Zapata Fonseca v. Goya Foods Inc., No. 16-CV-02559-LHK, 2016 WL 4698942 (N.D. Cal. Sept. 8, 2016) plaintiff filed class action after defendant sold four products labeled as “octopus.” Plaintiff argued products were squid instead of octopus, and that defendant “intentionally replaced the octopus with squid to save money because it knew an ordinary consumer would have trouble distinguishing the difference.” Defendant moved to dismiss the case claiming plaintiff lacked standing to sue on all four products as he only purchased two of the four octopus products. The court observed that “the Ninth Circuit has never held that a plaintiff must buy every product in a product line in order to have standing to bring a class action lawsuit.” The court further reasoned that a “plaintiff may have standing to assert claims for unnamed class members based on products he or she did not purchase so long as the products and alleged misrepresentations are substantially similar.” The court found that “the Octopus Products are substantially similar to one another,” and denied defendant’s motion to dismiss.

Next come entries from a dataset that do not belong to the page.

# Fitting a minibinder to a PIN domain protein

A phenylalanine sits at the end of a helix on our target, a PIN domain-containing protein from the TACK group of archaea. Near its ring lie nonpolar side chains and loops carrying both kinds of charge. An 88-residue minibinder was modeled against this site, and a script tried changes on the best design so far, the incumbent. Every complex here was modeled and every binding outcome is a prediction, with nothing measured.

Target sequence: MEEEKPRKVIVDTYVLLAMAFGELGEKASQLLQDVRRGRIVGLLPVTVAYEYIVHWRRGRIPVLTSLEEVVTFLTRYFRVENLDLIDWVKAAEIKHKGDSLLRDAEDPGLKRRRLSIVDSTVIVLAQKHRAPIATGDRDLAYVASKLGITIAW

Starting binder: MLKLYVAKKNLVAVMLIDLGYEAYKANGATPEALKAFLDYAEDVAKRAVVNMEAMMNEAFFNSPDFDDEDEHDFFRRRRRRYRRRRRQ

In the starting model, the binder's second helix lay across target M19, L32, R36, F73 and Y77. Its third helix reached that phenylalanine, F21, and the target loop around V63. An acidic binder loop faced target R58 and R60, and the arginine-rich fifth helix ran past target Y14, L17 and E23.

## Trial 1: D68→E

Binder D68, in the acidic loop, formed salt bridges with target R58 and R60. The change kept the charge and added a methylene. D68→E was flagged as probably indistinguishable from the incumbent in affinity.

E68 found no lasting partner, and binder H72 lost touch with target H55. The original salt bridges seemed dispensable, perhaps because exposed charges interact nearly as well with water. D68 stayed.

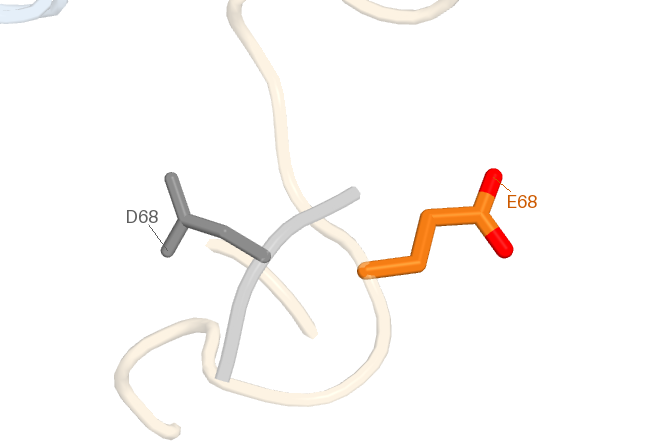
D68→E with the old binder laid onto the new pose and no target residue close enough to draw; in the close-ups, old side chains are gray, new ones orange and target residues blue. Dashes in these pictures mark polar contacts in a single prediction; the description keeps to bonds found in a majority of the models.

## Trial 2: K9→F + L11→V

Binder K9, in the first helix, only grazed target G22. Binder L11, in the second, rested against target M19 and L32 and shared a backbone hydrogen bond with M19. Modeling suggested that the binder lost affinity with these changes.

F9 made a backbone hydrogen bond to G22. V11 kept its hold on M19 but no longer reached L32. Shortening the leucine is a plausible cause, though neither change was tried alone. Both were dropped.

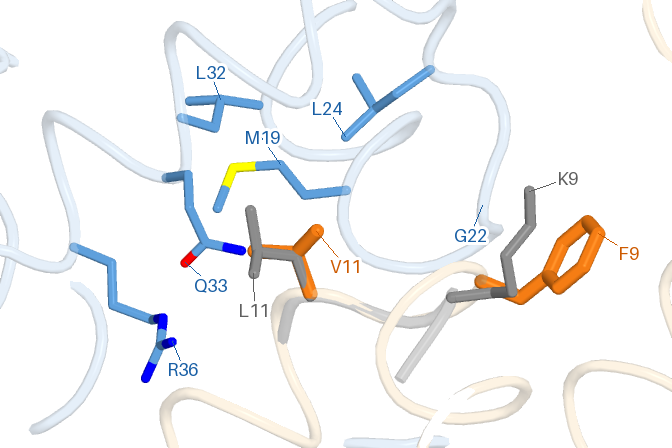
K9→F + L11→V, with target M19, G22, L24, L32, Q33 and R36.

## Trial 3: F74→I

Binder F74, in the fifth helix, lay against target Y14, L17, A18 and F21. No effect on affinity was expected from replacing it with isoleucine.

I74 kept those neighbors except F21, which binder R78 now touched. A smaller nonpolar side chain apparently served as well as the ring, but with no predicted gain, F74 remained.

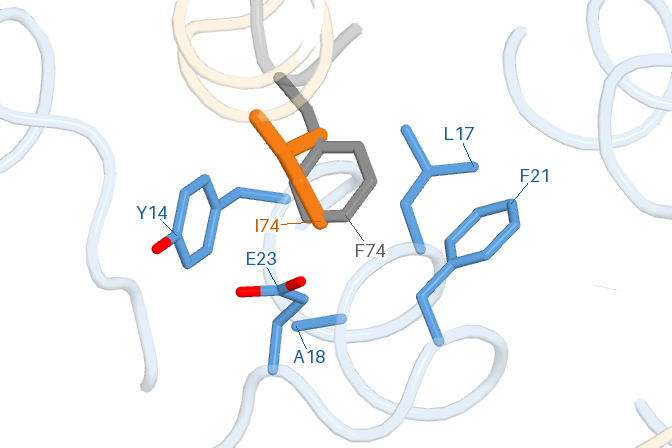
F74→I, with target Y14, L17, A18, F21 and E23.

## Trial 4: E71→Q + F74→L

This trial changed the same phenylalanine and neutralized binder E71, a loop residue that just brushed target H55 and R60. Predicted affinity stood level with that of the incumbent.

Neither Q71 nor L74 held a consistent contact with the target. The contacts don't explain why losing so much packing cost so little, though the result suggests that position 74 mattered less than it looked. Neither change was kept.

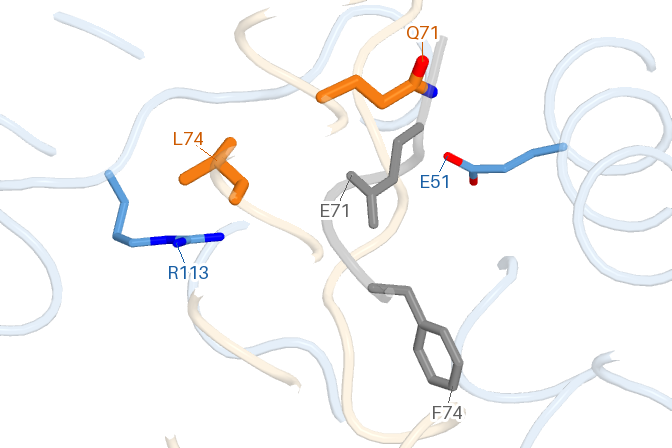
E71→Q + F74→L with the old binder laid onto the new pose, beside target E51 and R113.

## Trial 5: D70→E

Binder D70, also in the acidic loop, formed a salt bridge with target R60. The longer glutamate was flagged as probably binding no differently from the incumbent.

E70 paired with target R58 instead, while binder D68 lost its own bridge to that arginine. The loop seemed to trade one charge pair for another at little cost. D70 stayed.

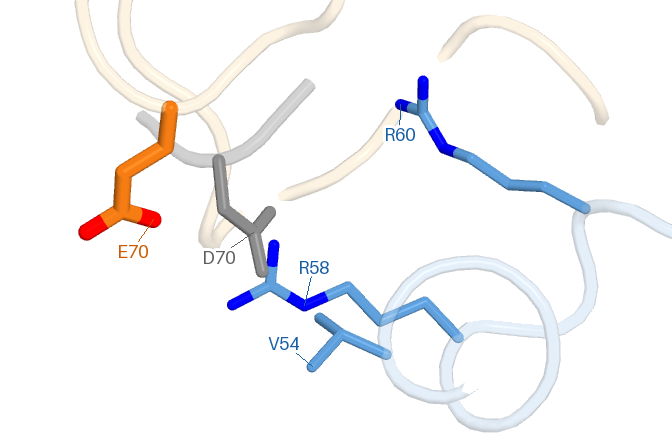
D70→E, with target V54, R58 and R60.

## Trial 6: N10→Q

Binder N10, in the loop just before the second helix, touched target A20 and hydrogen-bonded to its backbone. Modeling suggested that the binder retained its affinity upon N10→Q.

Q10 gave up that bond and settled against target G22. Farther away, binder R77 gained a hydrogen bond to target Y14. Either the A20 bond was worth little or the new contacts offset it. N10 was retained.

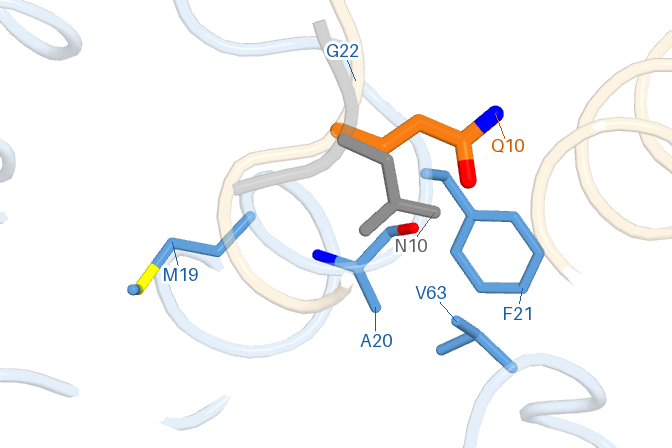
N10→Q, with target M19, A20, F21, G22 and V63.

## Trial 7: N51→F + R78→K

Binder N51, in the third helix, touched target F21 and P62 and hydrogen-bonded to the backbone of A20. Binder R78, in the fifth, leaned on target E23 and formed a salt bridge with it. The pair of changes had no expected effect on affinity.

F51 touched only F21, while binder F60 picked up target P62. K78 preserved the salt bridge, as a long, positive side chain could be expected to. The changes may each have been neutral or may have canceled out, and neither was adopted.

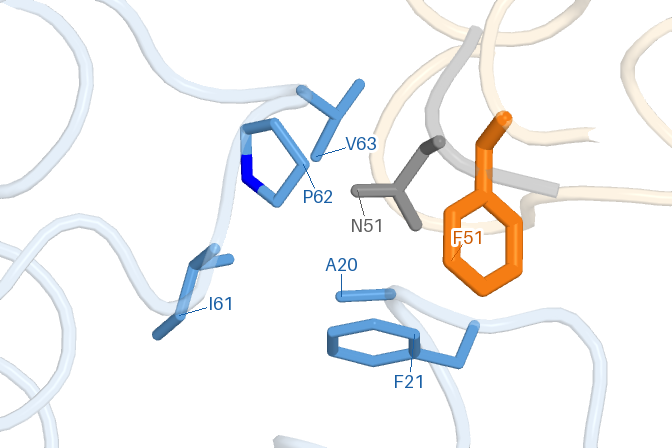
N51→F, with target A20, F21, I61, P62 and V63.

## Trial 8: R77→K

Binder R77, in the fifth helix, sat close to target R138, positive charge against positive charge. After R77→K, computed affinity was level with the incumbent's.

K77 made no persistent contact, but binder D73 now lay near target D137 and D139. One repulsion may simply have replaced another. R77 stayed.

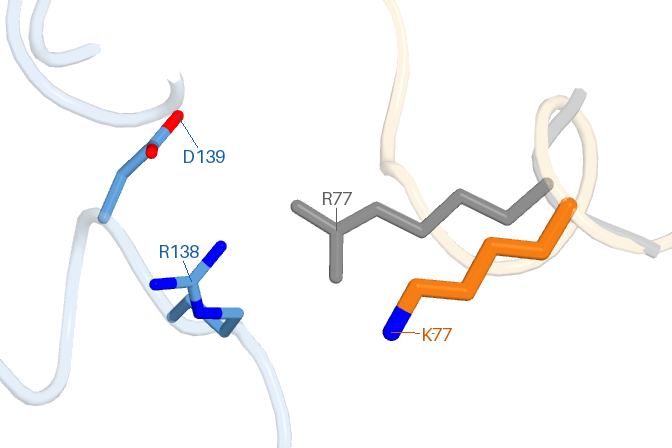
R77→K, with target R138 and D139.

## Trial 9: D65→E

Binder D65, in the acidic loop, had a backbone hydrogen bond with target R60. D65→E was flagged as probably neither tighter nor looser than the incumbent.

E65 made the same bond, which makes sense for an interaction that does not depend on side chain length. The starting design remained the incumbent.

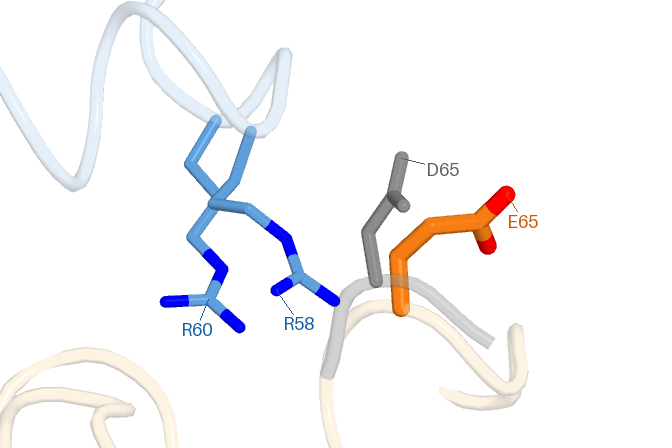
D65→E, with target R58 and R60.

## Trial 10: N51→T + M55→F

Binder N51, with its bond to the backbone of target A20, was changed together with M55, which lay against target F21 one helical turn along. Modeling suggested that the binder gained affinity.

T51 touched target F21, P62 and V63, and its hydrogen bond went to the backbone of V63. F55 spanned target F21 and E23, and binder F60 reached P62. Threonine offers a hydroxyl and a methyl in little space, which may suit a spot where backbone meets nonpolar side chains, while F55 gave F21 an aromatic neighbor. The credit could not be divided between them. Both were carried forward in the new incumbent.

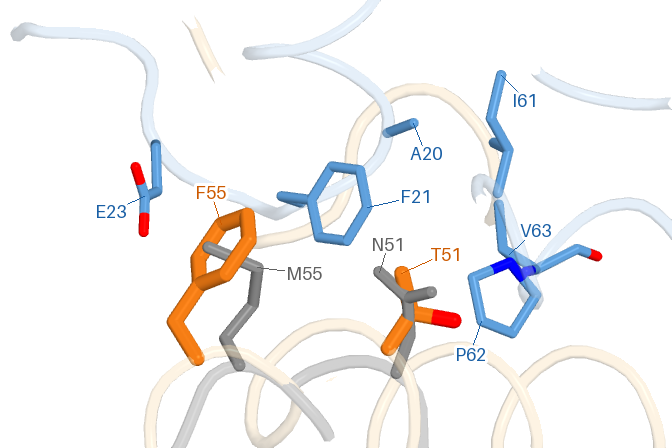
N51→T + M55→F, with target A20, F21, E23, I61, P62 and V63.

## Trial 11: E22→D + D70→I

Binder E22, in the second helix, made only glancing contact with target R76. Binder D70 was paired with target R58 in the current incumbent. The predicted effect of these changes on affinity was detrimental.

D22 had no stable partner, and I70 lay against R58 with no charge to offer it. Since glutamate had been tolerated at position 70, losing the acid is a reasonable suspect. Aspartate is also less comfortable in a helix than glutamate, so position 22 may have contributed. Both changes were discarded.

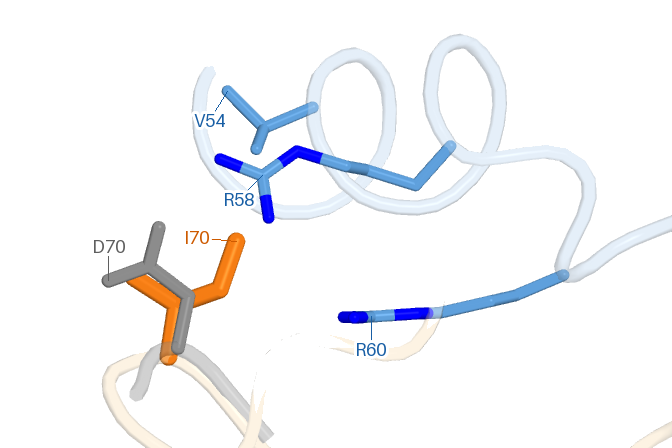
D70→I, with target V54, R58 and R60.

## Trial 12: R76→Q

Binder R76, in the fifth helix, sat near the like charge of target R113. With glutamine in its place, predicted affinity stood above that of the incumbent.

In Kollman v. Vilsack, No. 8:14-CV-1123-T-23TGW, 2016 WL 4702426 (M.D. Fla. Sept. 8, 2016), an animal trainer sued USDA under the Animal Welfare Act (AWA). Plaintiff sued for a declaration that at a circus maintained by his employer, he could publicly perform with a tiger because he was not an “exhibitor” under the rule. Plaintiff attempted to distinguish the verb “exhibit” from the verb “present.” Court was unpersuaded and granted defendants motion for summary judgment.

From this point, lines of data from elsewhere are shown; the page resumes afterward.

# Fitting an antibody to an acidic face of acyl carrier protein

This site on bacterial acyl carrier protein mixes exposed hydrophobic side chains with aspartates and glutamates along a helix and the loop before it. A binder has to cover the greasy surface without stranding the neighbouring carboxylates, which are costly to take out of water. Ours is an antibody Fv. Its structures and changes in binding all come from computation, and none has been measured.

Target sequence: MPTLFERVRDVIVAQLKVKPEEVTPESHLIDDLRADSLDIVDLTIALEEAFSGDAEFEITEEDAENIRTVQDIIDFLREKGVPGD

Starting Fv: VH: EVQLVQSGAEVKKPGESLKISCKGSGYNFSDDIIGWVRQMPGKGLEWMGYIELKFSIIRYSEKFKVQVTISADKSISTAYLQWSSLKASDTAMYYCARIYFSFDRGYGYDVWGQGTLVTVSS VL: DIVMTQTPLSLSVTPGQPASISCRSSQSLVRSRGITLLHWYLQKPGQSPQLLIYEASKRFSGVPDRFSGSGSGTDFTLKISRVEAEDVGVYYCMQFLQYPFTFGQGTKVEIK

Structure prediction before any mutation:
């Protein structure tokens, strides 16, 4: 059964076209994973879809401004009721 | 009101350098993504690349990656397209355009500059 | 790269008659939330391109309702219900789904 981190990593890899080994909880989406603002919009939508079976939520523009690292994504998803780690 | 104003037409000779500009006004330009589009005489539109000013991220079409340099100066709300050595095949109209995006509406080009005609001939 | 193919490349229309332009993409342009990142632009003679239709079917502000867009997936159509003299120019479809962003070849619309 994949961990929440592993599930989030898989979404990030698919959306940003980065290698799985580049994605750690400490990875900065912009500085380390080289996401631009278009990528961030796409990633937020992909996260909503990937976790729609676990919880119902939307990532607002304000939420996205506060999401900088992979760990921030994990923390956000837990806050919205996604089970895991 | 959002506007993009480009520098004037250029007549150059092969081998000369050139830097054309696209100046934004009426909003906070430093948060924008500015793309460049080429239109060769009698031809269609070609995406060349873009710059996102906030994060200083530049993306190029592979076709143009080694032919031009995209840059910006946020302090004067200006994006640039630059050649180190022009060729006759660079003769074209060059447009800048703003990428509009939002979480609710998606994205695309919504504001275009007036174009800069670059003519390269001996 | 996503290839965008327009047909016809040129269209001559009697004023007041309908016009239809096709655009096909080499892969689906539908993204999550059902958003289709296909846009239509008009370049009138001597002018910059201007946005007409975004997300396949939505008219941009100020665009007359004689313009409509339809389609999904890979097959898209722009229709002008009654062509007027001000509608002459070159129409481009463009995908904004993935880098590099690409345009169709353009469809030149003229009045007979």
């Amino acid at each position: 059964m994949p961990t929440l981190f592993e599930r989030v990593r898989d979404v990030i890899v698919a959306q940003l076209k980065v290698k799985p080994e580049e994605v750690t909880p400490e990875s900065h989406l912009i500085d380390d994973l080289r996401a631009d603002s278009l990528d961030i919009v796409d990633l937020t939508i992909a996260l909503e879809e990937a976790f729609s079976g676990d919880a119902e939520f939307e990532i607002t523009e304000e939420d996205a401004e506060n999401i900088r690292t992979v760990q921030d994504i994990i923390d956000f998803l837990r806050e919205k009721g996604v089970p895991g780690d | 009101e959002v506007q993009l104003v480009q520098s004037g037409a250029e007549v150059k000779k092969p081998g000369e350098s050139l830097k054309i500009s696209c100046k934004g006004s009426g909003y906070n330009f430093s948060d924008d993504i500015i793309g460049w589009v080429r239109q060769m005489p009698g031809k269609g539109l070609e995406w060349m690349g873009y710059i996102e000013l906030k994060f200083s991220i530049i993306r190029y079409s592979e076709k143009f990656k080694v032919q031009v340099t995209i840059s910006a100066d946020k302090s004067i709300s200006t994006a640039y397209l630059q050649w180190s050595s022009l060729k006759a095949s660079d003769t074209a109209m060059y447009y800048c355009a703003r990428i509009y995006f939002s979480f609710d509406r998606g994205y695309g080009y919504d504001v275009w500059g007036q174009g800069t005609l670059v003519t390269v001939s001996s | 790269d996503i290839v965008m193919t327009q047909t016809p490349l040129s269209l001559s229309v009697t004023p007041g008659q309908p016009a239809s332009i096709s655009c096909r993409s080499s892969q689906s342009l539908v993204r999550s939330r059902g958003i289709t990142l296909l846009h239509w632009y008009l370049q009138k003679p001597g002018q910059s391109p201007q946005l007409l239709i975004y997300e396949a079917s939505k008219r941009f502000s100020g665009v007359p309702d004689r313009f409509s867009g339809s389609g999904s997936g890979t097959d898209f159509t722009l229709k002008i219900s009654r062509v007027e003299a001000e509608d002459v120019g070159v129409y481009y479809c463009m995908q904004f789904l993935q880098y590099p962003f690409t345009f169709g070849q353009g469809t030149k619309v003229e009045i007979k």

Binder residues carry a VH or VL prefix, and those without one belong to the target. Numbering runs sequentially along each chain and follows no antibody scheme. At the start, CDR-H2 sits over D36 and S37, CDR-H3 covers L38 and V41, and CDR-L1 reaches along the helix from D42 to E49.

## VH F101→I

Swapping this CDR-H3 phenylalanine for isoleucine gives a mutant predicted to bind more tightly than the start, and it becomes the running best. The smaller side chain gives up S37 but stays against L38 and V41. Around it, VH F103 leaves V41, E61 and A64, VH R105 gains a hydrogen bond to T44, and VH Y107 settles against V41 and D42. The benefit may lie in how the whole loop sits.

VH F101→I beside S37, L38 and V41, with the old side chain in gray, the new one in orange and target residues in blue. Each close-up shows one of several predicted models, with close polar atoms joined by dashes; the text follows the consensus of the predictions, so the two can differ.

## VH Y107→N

In Burnette Foods, Inc. v. United States Dep’t of Agric., No. 1:16-CV-21, 2016 WL 4708629 (W.D. Mich. Sept. 9, 2016), plaintiff processed canned cherries and filed a petition with the USDA requesting “modification of, and exemption from, the Tart Cherry Order.” Plaintiff asserted that per the Order, the formula for determining supply levels is “arbitrary and capricious” and argued sales restrictions on cherries amounted to a “taking.” The court reasoned, however, that the plaintiff “has not alleged that the Government ever took title or possession of Plaintiff’s cherries. Rather, Plaintiff retained possession of the cherries, but had to maintain the inventory as ‘unsalable.’” Court dismissed plaintiff’s claim, concluding that “the Tart Cherry Order was not ‘confiscatory,’ or did not constitute an unconstitutional taking.”

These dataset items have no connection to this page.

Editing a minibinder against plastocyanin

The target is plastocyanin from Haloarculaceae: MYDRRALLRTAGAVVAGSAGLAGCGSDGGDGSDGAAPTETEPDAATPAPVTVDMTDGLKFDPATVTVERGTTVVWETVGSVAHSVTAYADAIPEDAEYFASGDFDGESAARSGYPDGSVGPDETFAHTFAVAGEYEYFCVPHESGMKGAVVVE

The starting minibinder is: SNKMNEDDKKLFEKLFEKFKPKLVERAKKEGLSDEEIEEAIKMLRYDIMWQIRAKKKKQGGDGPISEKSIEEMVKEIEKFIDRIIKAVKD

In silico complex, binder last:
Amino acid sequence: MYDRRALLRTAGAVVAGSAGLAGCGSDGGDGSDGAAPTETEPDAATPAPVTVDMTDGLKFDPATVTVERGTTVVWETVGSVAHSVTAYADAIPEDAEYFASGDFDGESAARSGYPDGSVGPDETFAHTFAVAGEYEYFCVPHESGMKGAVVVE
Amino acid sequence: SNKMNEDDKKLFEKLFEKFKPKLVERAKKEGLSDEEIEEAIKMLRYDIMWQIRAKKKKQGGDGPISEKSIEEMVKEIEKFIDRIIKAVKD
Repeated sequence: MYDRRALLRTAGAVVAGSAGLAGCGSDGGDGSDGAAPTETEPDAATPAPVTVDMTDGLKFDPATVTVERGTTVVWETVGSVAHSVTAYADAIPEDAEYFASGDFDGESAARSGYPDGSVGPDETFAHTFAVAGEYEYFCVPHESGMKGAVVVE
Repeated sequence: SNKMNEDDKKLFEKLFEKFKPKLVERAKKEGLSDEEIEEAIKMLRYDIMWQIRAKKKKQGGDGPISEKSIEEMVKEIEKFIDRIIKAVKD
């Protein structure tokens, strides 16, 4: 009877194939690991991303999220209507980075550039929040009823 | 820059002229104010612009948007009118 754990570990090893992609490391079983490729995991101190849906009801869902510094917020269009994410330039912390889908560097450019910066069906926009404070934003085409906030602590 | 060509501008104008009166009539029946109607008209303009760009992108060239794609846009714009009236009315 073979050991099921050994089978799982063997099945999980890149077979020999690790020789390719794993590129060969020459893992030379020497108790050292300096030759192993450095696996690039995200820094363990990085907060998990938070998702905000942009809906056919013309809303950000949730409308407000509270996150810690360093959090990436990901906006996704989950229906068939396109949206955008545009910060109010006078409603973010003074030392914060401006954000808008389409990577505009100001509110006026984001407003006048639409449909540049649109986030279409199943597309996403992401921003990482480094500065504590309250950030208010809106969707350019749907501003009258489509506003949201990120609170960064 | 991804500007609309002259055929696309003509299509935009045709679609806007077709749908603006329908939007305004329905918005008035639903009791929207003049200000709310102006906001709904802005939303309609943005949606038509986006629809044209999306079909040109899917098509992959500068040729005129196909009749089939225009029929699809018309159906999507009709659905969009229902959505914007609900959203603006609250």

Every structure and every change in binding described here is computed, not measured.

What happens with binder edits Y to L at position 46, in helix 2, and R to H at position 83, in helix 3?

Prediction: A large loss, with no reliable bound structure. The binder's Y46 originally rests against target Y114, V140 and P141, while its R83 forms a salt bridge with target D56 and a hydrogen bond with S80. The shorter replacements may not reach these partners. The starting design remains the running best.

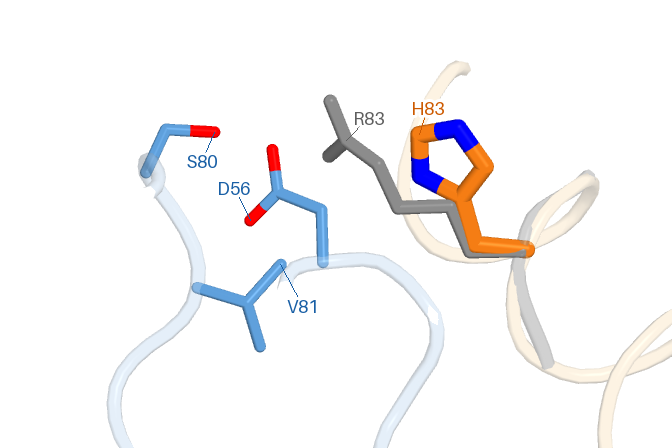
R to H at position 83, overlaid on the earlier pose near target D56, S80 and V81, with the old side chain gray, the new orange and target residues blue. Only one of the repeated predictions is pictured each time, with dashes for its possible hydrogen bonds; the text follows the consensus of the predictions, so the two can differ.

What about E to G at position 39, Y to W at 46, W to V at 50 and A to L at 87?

In Barbara Keith, Andrea Shatto, Margaret Ehmann & the Animal Legal Def. Fund, Petitioners v. Commonwealth of Pennsylvania, by & through, Pennsylvania Dep’t of Agric. & Sec’y of Agric. George Greig, Respondents, No. 394 M.D. 2014, 2016 WL 4709198 (Pa. Commw. Ct. Sept. 9, 2016), plaintiffs challenged contradictions in the Pennsylvania Department of Agriculture’s dog laws. Plaintiffs alleged that while one section of the Dog Law prohibits use of “metal strand flooring,” another section of the Department’s regulations, pertaining to nursing mothers, permitted “the primary enclosure for nursing mothers to include 50% metal strand flooring.” Court found that the state’s Dog Law “contains an express prohibition against the use of metal strand flooring.” Court ruled for plaintiff, finding the Department’s regulations “directly contradict these express statutory provisions and violate the legislative intent.” Court ruled the regulations invalid.